Given data Start Marker

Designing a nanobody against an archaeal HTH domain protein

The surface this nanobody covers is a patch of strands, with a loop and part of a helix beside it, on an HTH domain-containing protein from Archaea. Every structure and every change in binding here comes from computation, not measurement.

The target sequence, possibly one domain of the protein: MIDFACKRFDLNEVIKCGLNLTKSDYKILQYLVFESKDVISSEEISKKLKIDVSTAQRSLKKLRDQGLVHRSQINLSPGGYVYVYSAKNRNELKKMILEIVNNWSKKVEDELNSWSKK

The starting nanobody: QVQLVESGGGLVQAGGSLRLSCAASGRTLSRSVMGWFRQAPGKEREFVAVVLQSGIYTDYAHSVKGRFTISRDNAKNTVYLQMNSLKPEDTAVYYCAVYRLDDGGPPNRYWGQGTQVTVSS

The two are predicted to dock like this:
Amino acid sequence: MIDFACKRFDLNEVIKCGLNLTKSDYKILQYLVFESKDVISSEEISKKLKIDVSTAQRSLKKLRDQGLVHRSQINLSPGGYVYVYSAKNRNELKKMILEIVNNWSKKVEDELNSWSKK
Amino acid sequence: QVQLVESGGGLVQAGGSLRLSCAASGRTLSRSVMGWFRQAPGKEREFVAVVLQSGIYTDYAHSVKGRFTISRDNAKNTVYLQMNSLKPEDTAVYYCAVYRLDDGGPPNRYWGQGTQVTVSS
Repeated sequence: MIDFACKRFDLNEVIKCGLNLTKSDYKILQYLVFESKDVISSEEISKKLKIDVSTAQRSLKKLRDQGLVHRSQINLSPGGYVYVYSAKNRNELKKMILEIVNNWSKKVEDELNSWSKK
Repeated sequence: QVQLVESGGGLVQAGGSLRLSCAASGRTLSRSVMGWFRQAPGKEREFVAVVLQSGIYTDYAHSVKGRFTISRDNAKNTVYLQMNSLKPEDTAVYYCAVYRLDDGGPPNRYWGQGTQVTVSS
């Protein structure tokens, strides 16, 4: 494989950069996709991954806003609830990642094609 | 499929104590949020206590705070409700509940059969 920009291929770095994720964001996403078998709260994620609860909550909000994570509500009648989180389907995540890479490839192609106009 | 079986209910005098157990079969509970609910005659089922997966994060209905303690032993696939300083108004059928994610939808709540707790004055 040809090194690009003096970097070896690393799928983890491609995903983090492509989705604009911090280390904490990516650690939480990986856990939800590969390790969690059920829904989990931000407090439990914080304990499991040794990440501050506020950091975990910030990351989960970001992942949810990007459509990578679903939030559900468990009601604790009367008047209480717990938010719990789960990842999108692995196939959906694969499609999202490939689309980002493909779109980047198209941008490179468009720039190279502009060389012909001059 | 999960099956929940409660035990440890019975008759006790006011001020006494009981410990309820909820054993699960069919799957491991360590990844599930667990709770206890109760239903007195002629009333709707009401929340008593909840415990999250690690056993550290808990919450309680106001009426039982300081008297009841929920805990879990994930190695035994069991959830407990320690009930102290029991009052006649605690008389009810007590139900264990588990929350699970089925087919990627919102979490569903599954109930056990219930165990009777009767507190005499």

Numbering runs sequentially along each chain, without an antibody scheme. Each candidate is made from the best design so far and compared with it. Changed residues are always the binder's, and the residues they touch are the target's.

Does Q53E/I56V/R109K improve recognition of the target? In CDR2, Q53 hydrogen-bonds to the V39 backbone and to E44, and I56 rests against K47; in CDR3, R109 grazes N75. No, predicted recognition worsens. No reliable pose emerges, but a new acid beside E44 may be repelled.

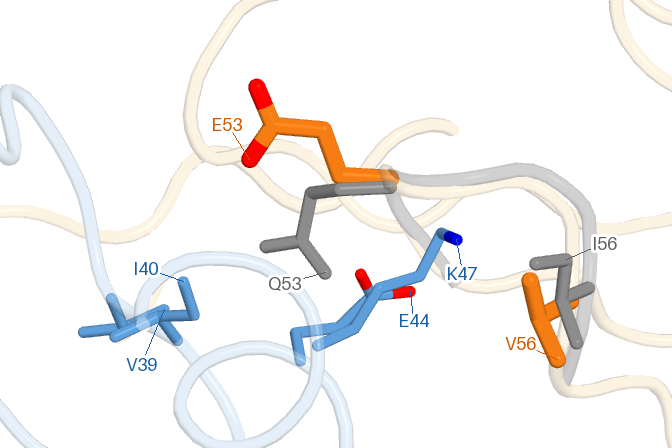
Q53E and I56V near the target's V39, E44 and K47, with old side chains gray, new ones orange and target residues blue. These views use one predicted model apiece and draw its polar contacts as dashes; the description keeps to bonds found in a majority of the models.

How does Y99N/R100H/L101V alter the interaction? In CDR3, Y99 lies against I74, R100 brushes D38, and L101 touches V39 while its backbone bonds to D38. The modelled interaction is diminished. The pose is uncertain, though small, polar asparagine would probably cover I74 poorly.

Given data End Marker

Work to be completed: Output each record above exactly as it stands, excluding all pictures.

Result:
Designing a nanobody against an archaeal HTH domain protein

The surface this nanobody covers is a patch of strands, with a loop and part of a helix beside it, on an HTH domain-containing protein from Archaea. Every structure and every change in binding here comes from computation, not measurement.

The target sequence, possibly one domain of the protein: MIDFACKRFDLNEVIKCGLNLTKSDYKILQYLVFESKDVISSEEISKKLKIDVSTAQRSLKKLRDQGLVHRSQINLSPGGYVYVYSAKNRNELKKMILEIVNNWSKKVEDELNSWSKK

The starting nanobody: QVQLVESGGGLVQAGGSLRLSCAASGRTLSRSVMGWFRQAPGKEREFVAVVLQSGIYTDYAHSVKGRFTISRDNAKNTVYLQMNSLKPEDTAVYYCAVYRLDDGGPPNRYWGQGTQVTVSS

The two are predicted to dock like this:
Amino acid sequence: MIDFACKRFDLNEVIKCGLNLTKSDYKILQYLVFESKDVISSEEISKKLKIDVSTAQRSLKKLRDQGLVHRSQINLSPGGYVYVYSAKNRNELKKMILEIVNNWSKKVEDELNSWSKK
Amino acid sequence: QVQLVESGGGLVQAGGSLRLSCAASGRTLSRSVMGWFRQAPGKEREFVAVVLQSGIYTDYAHSVKGRFTISRDNAKNTVYLQMNSLKPEDTAVYYCAVYRLDDGGPPNRYWGQGTQVTVSS
Repeated sequence: MIDFACKRFDLNEVIKCGLNLTKSDYKILQYLVFESKDVISSEEISKKLKIDVSTAQRSLKKLRDQGLVHRSQINLSPGGYVYVYSAKNRNELKKMILEIVNNWSKKVEDELNSWSKK
Repeated sequence: QVQLVESGGGLVQAGGSLRLSCAASGRTLSRSVMGWFRQAPGKEREFVAVVLQSGIYTDYAHSVKGRFTISRDNAKNTVYLQMNSLKPEDTAVYYCAVYRLDDGGPPNRYWGQGTQVTVSS
């Protein structure tokens, strides 16, 4: 494989950069996709991954806003609830990642094609 | 499929104590949020206590705070409700509940059969 920009291929770095994720964001996403078998709260994620609860909550909000994570509500009648989180389907995540890479490839192609106009 | 079986209910005098157990079969509970609910005659089922997966994060209905303690032993696939300083108004059928994610939808709540707790004055 040809090194690009003096970097070896690393799928983890491609995903983090492509989705604009911090280390904490990516650690939480990986856990939800590969390790969690059920829904989990931000407090439990914080304990499991040794990440501050506020950091975990910030990351989960970001992942949810990007459509990578679903939030559900468990009601604790009367008047209480717990938010719990789960990842999108692995196939959906694969499609999202490939689309980002493909779109980047198209941008490179468009720039190279502009060389012909001059 | 999960099956929940409660035990440890019975008759006790006011001020006494009981410990309820909820054993699960069919799957491991360590990844599930667990709770206890109760239903007195002629009333709707009401929340008593909840415990999250690690056993550290808990919450309680106001009426039982300081008297009841929920805990879990994930190695035994069991959830407990320690009930102290029991009052006649605690008389009810007590139900264990588990929350699970089925087919990627919102979490569903599954109930056990219930165990009777009767507190005499």

Numbering runs sequentially along each chain, without an antibody scheme. Each candidate is made from the best design so far and compared with it. Changed residues are always the binder's, and the residues they touch are the target's.

Does Q53E/I56V/R109K improve recognition of the target? In CDR2, Q53 hydrogen-bonds to the V39 backbone and to E44, and I56 rests against K47; in CDR3, R109 grazes N75. No, predicted recognition worsens. No reliable pose emerges, but a new acid beside E44 may be repelled.

Q53E and I56V near the target's V39, E44 and K47, with old side chains gray, new ones orange and target residues blue. These views use one predicted model apiece and draw its polar contacts as dashes; the description keeps to bonds found in a majority of the models.

How does Y99N/R100H/L101V alter the interaction? In CDR3, Y99 lies against I74, R100 brushes D38, and L101 touches V39 while its backbone bonds to D38. The modelled interaction is diminished. The pose is uncertain, though small, polar asparagine would probably cover I74 poorly.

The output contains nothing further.